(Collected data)
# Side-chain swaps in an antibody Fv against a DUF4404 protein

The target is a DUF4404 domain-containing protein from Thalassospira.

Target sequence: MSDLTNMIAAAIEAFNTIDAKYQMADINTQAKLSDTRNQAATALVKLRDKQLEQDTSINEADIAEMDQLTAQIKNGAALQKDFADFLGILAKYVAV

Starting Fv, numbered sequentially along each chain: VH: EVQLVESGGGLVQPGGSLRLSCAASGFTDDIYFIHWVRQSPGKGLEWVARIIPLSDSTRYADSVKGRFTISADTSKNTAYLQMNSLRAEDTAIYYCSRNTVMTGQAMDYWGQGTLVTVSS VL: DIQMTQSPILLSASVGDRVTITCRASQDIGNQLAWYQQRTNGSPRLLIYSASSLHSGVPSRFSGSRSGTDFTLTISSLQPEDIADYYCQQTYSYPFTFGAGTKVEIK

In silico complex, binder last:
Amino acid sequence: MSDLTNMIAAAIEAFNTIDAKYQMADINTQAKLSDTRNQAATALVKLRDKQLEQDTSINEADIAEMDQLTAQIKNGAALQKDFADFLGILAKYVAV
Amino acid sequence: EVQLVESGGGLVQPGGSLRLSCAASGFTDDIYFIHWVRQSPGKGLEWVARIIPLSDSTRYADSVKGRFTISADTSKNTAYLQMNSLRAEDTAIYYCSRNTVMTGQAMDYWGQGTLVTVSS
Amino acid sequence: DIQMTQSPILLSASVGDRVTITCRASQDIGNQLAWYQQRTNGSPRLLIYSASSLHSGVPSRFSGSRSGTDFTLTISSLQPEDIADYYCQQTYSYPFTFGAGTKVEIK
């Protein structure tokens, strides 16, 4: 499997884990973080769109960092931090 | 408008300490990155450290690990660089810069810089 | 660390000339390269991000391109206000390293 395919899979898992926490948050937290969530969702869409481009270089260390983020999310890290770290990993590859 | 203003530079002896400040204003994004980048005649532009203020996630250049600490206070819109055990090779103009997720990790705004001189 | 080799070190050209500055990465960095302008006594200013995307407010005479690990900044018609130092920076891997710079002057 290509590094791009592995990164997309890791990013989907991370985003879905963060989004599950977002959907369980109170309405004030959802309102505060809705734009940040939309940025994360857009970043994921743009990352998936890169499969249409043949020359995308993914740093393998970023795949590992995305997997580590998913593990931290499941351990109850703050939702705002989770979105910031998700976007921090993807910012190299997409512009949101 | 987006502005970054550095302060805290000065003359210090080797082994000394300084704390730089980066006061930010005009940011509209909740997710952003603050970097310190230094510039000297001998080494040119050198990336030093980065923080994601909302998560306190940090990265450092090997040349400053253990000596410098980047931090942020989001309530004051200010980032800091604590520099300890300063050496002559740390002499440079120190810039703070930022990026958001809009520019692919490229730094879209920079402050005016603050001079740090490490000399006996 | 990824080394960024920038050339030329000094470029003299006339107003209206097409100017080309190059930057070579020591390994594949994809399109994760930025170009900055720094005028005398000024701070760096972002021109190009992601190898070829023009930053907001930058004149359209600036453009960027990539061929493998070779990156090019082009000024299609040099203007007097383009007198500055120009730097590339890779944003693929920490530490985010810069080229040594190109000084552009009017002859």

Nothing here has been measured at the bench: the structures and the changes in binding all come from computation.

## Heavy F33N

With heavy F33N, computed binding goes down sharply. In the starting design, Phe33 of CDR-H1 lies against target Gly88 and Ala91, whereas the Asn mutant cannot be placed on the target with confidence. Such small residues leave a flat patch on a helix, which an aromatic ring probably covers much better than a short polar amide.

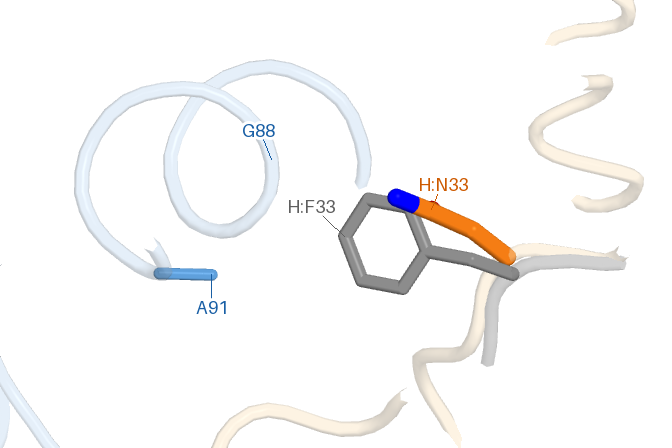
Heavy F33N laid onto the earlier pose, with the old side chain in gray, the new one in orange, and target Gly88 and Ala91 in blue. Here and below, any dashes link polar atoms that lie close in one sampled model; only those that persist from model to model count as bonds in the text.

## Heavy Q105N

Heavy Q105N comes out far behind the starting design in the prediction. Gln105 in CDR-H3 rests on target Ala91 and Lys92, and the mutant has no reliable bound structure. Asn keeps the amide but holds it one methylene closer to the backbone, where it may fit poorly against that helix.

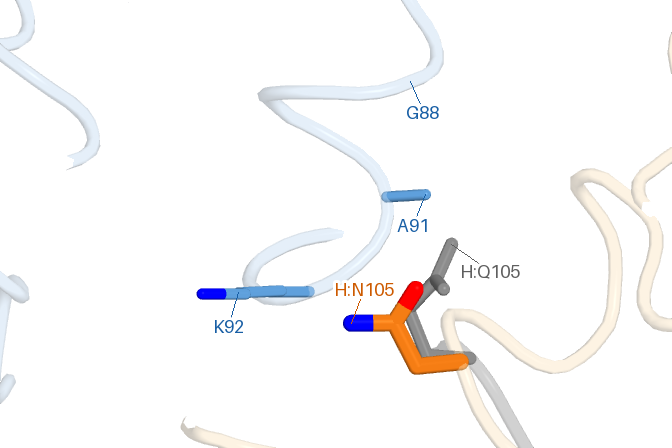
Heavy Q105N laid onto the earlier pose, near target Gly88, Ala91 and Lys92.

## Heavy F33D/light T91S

> **What you are asked to do**: Copy the records exactly. Skip the images.

> **Output below**:
# Side-chain swaps in an antibody Fv against a DUF4404 protein

The target is a DUF4404 domain-containing protein from Thalassospira.

Target sequence: MSDLTNMIAAAIEAFNTIDAKYQMADINTQAKLSDTRNQAATALVKLRDKQLEQDTSINEADIAEMDQLTAQIKNGAALQKDFADFLGILAKYVAV

Starting Fv, numbered sequentially along each chain: VH: EVQLVESGGGLVQPGGSLRLSCAASGFTDDIYFIHWVRQSPGKGLEWVARIIPLSDSTRYADSVKGRFTISADTSKNTAYLQMNSLRAEDTAIYYCSRNTVMTGQAMDYWGQGTLVTVSS VL: DIQMTQSPILLSASVGDRVTITCRASQDIGNQLAWYQQRTNGSPRLLIYSASSLHSGVPSRFSGSRSGTDFTLTISSLQPEDIADYYCQQTYSYPFTFGAGTKVEIK

In silico complex, binder last:
Amino acid sequence: MSDLTNMIAAAIEAFNTIDAKYQMADINTQAKLSDTRNQAATALVKLRDKQLEQDTSINEADIAEMDQLTAQIKNGAALQKDFADFLGILAKYVAV
Amino acid sequence: EVQLVESGGGLVQPGGSLRLSCAASGFTDDIYFIHWVRQSPGKGLEWVARIIPLSDSTRYADSVKGRFTISADTSKNTAYLQMNSLRAEDTAIYYCSRNTVMTGQAMDYWGQGTLVTVSS
Amino acid sequence: DIQMTQSPILLSASVGDRVTITCRASQDIGNQLAWYQQRTNGSPRLLIYSASSLHSGVPSRFSGSRSGTDFTLTISSLQPEDIADYYCQQTYSYPFTFGAGTKVEIK
């Protein structure tokens, strides 16, 4: 499997884990973080769109960092931090 | 408008300490990155450290690990660089810069810089 | 660390000339390269991000391109206000390293 395919899979898992926490948050937290969530969702869409481009270089260390983020999310890290770290990993590859 | 203003530079002896400040204003994004980048005649532009203020996630250049600490206070819109055990090779103009997720990790705004001189 | 080799070190050209500055990465960095302008006594200013995307407010005479690990900044018609130092920076891997710079002057 290509590094791009592995990164997309890791990013989907991370985003879905963060989004599950977002959907369980109170309405004030959802309102505060809705734009940040939309940025994360857009970043994921743009990352998936890169499969249409043949020359995308993914740093393998970023795949590992995305997997580590998913593990931290499941351990109850703050939702705002989770979105910031998700976007921090993807910012190299997409512009949101 | 987006502005970054550095302060805290000065003359210090080797082994000394300084704390730089980066006061930010005009940011509209909740997710952003603050970097310190230094510039000297001998080494040119050198990336030093980065923080994601909302998560306190940090990265450092090997040349400053253990000596410098980047931090942020989001309530004051200010980032800091604590520099300890300063050496002559740390002499440079120190810039703070930022990026958001809009520019692919490229730094879209920079402050005016603050001079740090490490000399006996 | 990824080394960024920038050339030329000094470029003299006339107003209206097409100017080309190059930057070579020591390994594949994809399109994760930025170009900055720094005028005398000024701070760096972002021109190009992601190898070829023009930053907001930058004149359209600036453009960027990539061929493998070779990156090019082009000024299609040099203007007097383009007198500055120009730097590339890779944003693929920490530490985010810069080229040594190109000084552009009017002859």

Nothing here has been measured at the bench: the structures and the changes in binding all come from computation.

## Heavy F33N

With heavy F33N, computed binding goes down sharply. In the starting design, Phe33 of CDR-H1 lies against target Gly88 and Ala91, whereas the Asn mutant cannot be placed on the target with confidence. Such small residues leave a flat patch on a helix, which an aromatic ring probably covers much better than a short polar amide.

Heavy F33N laid onto the earlier pose, with the old side chain in gray, the new one in orange, and target Gly88 and Ala91 in blue. Here and below, any dashes link polar atoms that lie close in one sampled model; only those that persist from model to model count as bonds in the text.

## Heavy Q105N

Heavy Q105N comes out far behind the starting design in the prediction. Gln105 in CDR-H3 rests on target Ala91 and Lys92, and the mutant has no reliable bound structure. Asn keeps the amide but holds it one methylene closer to the backbone, where it may fit poorly against that helix.

Heavy Q105N laid onto the earlier pose, near target Gly88, Ala91 and Lys92.

## Heavy F33D/light T91S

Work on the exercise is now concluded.